Abgeschlossen ist die Bestandsaufnahme in Helmut Schmidts Arbeitszimmer im ersten Stock. Hier finden sich Originalausgaben von Immanuel Kant, Adam Smith oder Karl Popper in den Regalen. Auf dem breiten Eichenschreibtisch liegen die grünen Stifte, mit denen der Altkanzler und spätere Herausgeber der "Zeit" sich Notizen machte oder Anmerkungen auf Manuskripte schrieb. Jeder einzelne mit Inventarnummer versehen.
"Ich weiß gar nicht, wie es während der Kanzlerschaft aussah. Hier hat er hauptsächlich danach gearbeitet und war ja immer noch sehr wirkmächtig als Publizist. Deshalb war es sehr komisch, in so einem Raum zu sein, wo man quasi noch so ein bisschen diese Aura spürt."

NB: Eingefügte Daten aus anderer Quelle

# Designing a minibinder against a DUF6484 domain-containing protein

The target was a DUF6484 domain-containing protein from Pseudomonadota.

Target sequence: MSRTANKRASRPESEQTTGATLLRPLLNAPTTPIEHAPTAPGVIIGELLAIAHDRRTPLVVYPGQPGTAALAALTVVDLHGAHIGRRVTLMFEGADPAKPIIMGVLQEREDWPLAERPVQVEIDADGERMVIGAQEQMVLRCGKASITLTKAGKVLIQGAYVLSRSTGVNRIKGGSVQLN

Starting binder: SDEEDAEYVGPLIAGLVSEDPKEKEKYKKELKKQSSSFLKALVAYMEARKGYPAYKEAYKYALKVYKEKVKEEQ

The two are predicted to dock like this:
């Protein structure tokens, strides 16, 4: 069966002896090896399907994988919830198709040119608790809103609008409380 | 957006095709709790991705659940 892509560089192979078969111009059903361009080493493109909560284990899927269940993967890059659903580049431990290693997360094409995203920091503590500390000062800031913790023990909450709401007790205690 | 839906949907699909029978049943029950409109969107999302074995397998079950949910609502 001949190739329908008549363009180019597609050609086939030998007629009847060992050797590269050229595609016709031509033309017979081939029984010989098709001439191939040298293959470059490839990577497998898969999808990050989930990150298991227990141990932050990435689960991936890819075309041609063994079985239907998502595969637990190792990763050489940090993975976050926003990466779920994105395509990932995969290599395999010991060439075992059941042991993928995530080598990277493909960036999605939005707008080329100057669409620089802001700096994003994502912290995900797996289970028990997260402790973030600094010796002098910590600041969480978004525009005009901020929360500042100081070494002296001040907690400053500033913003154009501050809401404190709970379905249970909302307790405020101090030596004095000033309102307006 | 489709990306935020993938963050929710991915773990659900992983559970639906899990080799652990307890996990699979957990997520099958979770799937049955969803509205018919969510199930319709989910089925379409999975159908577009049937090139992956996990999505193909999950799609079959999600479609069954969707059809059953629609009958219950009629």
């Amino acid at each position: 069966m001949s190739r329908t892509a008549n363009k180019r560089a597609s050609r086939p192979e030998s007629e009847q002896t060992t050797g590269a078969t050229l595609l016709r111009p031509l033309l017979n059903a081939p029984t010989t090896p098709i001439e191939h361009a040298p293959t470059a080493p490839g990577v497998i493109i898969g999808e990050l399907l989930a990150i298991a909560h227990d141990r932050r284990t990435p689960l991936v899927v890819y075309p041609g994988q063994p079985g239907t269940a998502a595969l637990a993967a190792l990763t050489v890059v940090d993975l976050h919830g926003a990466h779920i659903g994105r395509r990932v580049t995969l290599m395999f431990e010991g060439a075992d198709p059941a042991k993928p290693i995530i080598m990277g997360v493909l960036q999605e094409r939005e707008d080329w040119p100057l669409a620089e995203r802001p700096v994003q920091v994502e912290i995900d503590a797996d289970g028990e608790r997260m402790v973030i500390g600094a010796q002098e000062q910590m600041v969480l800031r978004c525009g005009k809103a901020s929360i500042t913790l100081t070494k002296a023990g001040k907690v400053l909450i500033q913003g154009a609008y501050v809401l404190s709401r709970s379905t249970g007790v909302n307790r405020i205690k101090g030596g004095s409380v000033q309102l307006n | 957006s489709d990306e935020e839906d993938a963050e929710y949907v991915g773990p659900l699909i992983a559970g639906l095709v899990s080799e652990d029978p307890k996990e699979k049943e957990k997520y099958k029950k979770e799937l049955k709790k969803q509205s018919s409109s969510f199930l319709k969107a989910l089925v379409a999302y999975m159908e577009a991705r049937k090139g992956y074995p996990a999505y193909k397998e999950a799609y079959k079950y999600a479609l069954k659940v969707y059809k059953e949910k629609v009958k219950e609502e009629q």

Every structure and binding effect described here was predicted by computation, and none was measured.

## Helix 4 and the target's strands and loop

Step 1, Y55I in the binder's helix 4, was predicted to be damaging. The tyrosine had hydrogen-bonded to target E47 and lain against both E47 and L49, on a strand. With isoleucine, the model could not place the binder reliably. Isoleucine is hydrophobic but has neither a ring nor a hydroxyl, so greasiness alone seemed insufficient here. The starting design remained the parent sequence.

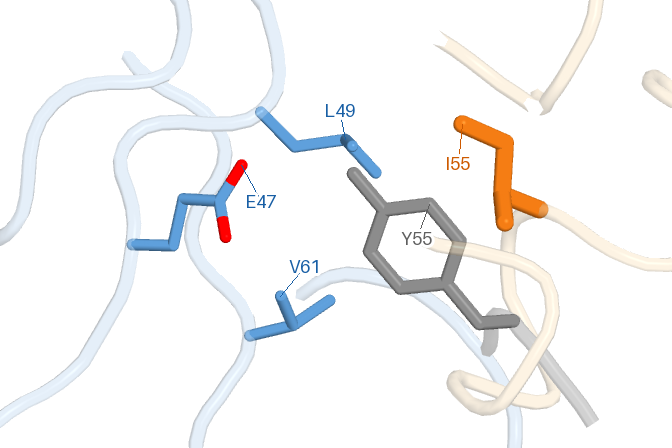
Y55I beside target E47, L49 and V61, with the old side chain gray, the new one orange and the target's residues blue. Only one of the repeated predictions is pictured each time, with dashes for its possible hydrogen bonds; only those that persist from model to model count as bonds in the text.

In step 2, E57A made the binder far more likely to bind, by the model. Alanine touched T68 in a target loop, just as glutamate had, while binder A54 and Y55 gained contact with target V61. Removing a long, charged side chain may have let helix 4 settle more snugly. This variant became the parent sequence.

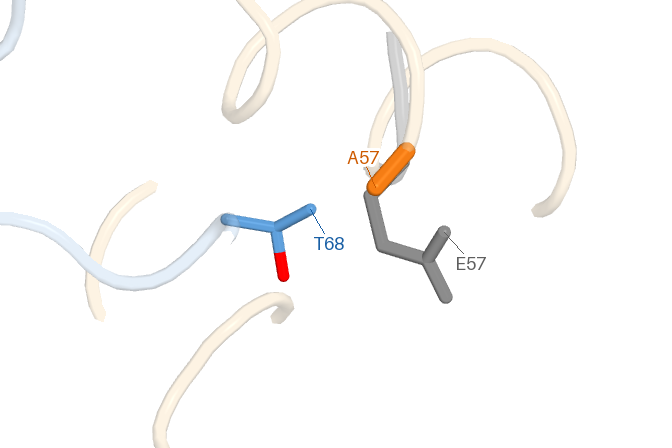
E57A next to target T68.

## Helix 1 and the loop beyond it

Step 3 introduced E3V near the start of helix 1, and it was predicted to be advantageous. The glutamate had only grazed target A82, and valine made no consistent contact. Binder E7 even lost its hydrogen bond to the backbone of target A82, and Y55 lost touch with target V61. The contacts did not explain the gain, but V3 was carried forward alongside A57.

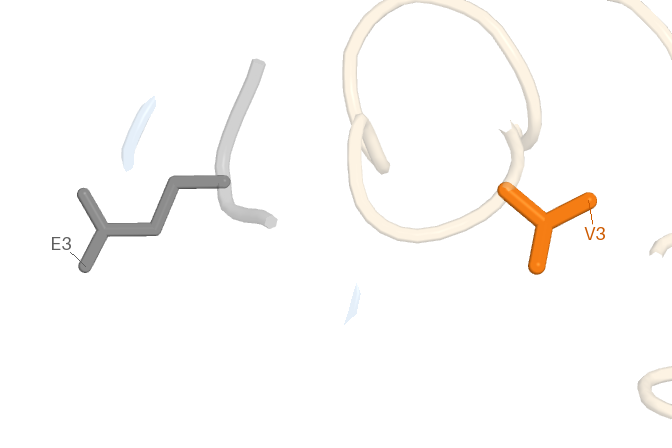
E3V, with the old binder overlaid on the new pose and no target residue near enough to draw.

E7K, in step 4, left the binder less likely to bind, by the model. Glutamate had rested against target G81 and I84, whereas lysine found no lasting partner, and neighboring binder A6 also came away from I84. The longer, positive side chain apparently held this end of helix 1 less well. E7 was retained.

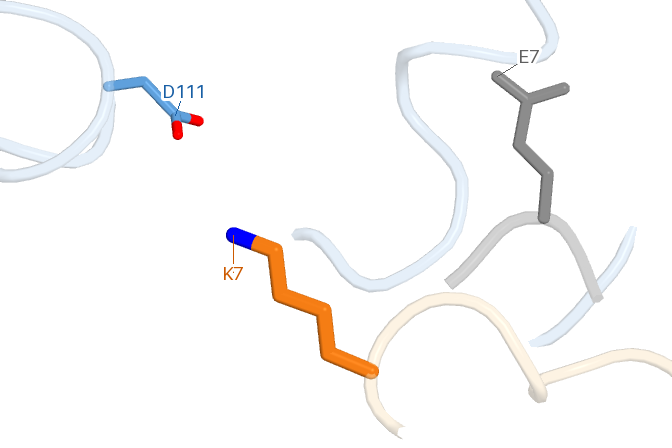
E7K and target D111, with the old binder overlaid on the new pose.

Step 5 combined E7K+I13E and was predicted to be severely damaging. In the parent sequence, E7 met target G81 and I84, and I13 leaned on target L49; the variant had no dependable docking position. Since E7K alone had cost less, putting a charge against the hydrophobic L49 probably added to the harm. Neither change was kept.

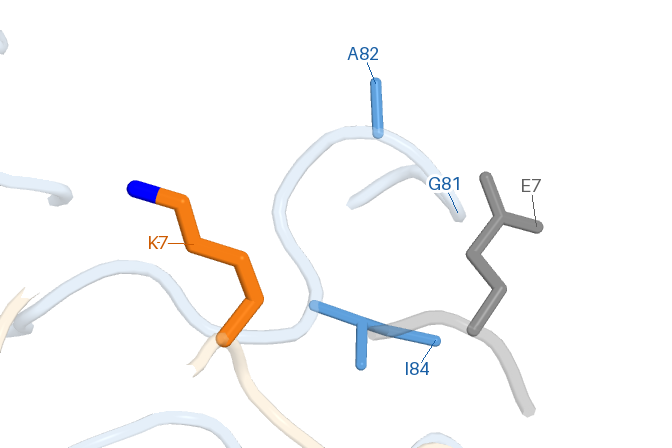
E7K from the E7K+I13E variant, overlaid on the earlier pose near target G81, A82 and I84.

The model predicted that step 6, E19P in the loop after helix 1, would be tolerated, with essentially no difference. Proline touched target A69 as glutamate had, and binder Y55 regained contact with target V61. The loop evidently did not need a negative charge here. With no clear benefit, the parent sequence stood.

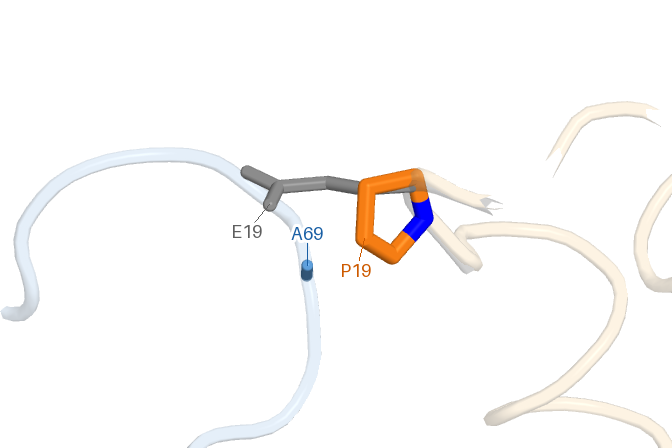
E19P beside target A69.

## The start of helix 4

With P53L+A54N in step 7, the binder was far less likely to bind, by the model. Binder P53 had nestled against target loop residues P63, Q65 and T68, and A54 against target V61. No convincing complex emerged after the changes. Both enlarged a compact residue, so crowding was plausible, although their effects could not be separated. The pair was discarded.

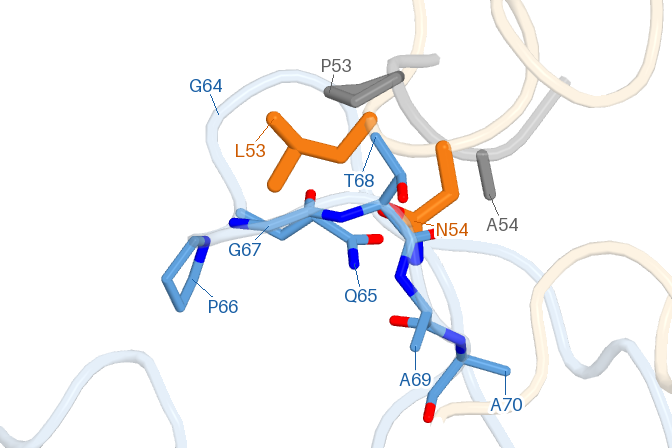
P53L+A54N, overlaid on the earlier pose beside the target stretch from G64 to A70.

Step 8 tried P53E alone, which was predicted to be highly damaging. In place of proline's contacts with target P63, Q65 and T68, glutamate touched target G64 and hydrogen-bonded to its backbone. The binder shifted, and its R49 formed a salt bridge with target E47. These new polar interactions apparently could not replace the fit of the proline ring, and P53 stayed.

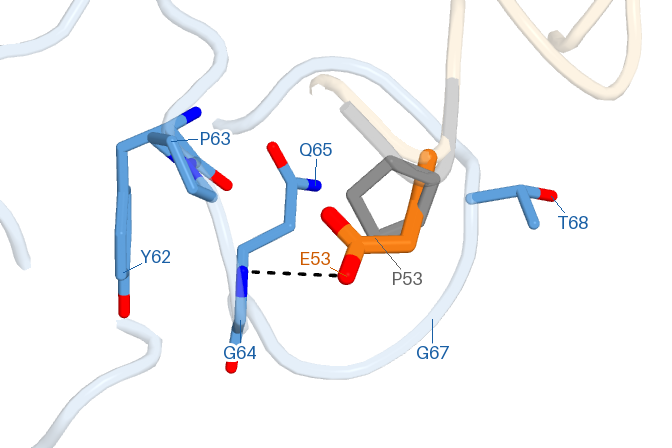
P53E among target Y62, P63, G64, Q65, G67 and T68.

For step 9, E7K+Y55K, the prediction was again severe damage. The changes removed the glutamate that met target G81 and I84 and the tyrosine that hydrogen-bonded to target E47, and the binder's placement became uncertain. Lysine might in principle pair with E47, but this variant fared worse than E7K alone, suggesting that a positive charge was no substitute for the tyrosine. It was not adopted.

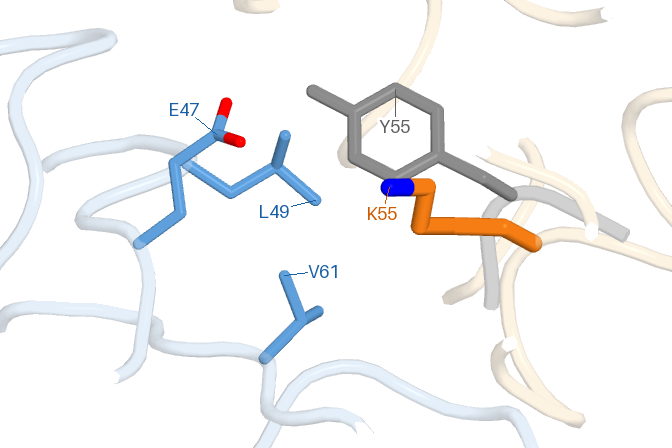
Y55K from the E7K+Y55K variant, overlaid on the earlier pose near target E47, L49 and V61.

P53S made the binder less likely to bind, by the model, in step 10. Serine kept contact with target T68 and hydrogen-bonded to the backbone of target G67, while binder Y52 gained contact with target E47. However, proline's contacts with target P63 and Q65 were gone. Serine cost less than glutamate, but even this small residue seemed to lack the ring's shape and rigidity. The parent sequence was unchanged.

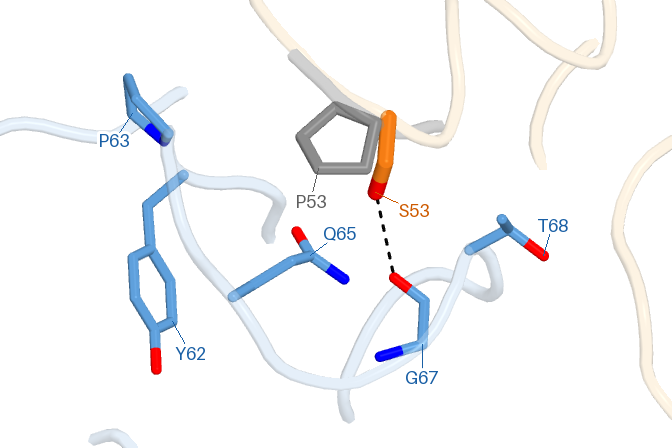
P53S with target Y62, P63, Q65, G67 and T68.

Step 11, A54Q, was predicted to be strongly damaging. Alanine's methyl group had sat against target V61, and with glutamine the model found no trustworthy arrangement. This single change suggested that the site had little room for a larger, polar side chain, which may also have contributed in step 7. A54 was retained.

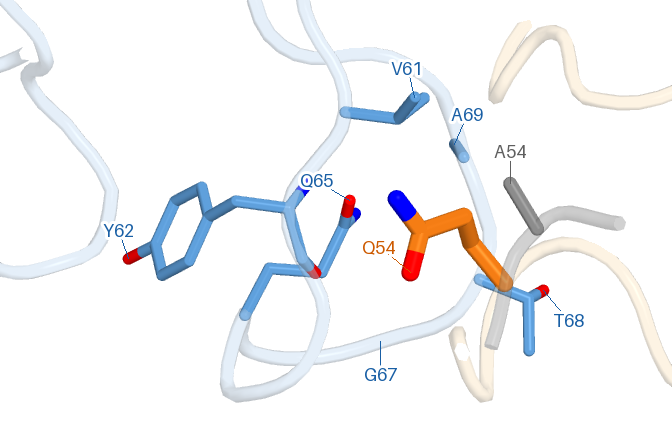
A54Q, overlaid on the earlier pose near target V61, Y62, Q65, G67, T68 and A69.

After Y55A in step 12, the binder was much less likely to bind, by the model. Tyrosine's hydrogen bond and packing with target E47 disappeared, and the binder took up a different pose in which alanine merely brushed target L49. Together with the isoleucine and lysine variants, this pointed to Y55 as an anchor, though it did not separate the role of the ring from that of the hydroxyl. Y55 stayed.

Die Aura der Schmidts wirkt bis heute

Der kantige, lederne Bürostuhl war für ihn auf jeden Fall tabu:
"Den Stuhl musste ich natürlich umdrehen, um die Nummer anzubringen. Aber draufgesetzt habe ich mich nicht. Das empfand ich auch tatsächlich – ist sehr komisch – als anmaßend. Aber diese Art von Respekt ist mir auch selbst ein bisschen suspekt. Schwer zu beschreiben. Aber ich fand es unangemessen, mich da hinzusetzen und da die Arbeit zu machen."
Auf einem niedrigen Tisch vor der Arbeitsplatte findet sich eine aufgeklappte Schatulle, gefüllt mit Menthol-Zigaretten, daneben wieder ein Aschenbecher. Hinter dem Schreibtisch eine abschließbare Glasvitrine, deren Inhalt Hendrik Heetlage mit Akribie und Ehrfurcht untersucht hat.
"Wenn ich mich recht erinnere, hat Herr Schmidt hier zu Lebzeiten anderen Personen verboten, da ranzugehen oder auch nur es sauber zu machen. Und wir sehen vor allem sehr viele Münzen, aber auch viele Schnupftabakdöschen, Fläschchen, viele Snuff-Bottles aus China. Dann sehen wir hier eine 'Medal of Friendship' von George Shultz. Und auch sein berühmtes Schachbrett, was er in der Kriegsgefangenschaft allein oder mit Kameraden zusammen geschnitzt hat. Das ist schon ganz spannend!"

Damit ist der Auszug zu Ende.